→ **Data for review**:
----
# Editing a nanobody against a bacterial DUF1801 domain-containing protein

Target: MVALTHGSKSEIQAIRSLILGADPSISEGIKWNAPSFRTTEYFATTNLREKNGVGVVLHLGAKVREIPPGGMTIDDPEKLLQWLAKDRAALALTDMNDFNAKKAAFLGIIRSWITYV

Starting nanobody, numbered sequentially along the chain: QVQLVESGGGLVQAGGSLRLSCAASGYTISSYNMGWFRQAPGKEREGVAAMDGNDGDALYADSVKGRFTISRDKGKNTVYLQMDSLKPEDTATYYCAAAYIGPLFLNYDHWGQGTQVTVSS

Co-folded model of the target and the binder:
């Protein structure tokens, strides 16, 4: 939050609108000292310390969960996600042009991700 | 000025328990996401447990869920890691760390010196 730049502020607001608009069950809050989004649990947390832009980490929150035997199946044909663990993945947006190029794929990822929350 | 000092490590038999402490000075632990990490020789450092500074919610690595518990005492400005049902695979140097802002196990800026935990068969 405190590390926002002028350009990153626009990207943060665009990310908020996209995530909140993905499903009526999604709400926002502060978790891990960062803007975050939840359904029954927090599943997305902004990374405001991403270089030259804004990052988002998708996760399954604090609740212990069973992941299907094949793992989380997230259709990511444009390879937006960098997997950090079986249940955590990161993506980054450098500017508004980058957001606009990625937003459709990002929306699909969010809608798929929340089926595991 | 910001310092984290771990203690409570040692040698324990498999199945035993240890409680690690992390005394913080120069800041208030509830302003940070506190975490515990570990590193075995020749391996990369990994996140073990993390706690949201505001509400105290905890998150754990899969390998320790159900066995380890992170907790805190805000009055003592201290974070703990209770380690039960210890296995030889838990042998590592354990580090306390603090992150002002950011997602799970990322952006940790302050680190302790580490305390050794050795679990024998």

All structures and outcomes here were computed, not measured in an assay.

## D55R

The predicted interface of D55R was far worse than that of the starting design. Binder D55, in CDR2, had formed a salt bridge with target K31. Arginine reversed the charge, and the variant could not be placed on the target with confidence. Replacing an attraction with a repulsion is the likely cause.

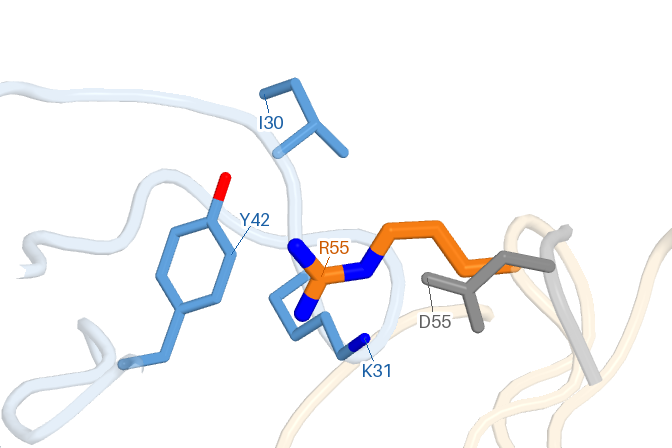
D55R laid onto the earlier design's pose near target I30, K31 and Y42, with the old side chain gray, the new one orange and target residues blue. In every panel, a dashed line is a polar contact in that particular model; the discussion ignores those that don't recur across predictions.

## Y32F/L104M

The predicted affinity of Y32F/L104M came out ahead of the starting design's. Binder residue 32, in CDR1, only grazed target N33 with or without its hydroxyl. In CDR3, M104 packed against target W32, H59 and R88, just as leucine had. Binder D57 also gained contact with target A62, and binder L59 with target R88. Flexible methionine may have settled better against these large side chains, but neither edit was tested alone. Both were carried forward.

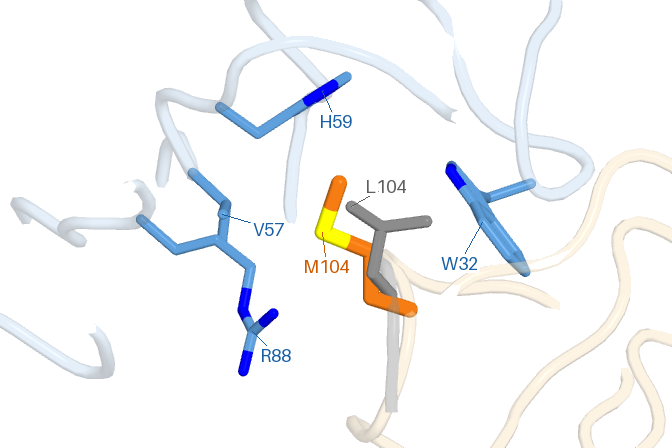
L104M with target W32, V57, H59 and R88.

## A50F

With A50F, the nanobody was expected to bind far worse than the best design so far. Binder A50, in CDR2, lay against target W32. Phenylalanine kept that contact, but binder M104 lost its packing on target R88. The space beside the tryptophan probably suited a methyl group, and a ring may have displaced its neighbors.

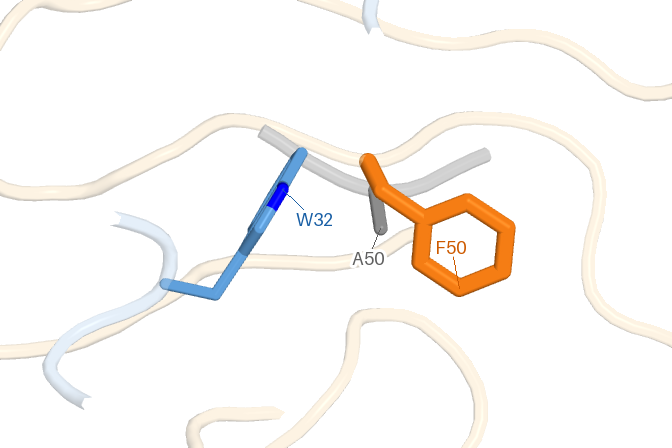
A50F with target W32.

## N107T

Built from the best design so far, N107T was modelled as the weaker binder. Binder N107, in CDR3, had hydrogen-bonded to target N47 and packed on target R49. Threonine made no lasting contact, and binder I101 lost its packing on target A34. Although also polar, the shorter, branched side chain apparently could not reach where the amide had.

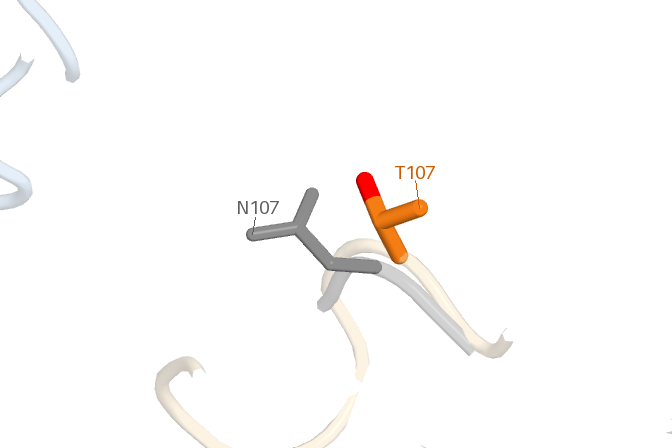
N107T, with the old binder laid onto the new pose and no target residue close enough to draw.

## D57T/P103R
----
→ **Your task**:
With pictures left out, repeat exactly the lines from the line bearing "L104M with target W32, V57, H59 and R88." through the final line of the records above.

→ **Finished task**:
L104M with target W32, V57, H59 and R88.

## A50F

With A50F, the nanobody was expected to bind far worse than the best design so far. Binder A50, in CDR2, lay against target W32. Phenylalanine kept that contact, but binder M104 lost its packing on target R88. The space beside the tryptophan probably suited a methyl group, and a ring may have displaced its neighbors.

A50F with target W32.

## N107T

Built from the best design so far, N107T was modelled as the weaker binder. Binder N107, in CDR3, had hydrogen-bonded to target N47 and packed on target R49. Threonine made no lasting contact, and binder I101 lost its packing on target A34. Although also polar, the shorter, branched side chain apparently could not reach where the amide had.

N107T, with the old binder laid onto the new pose and no target residue close enough to draw.

## D57T/P103R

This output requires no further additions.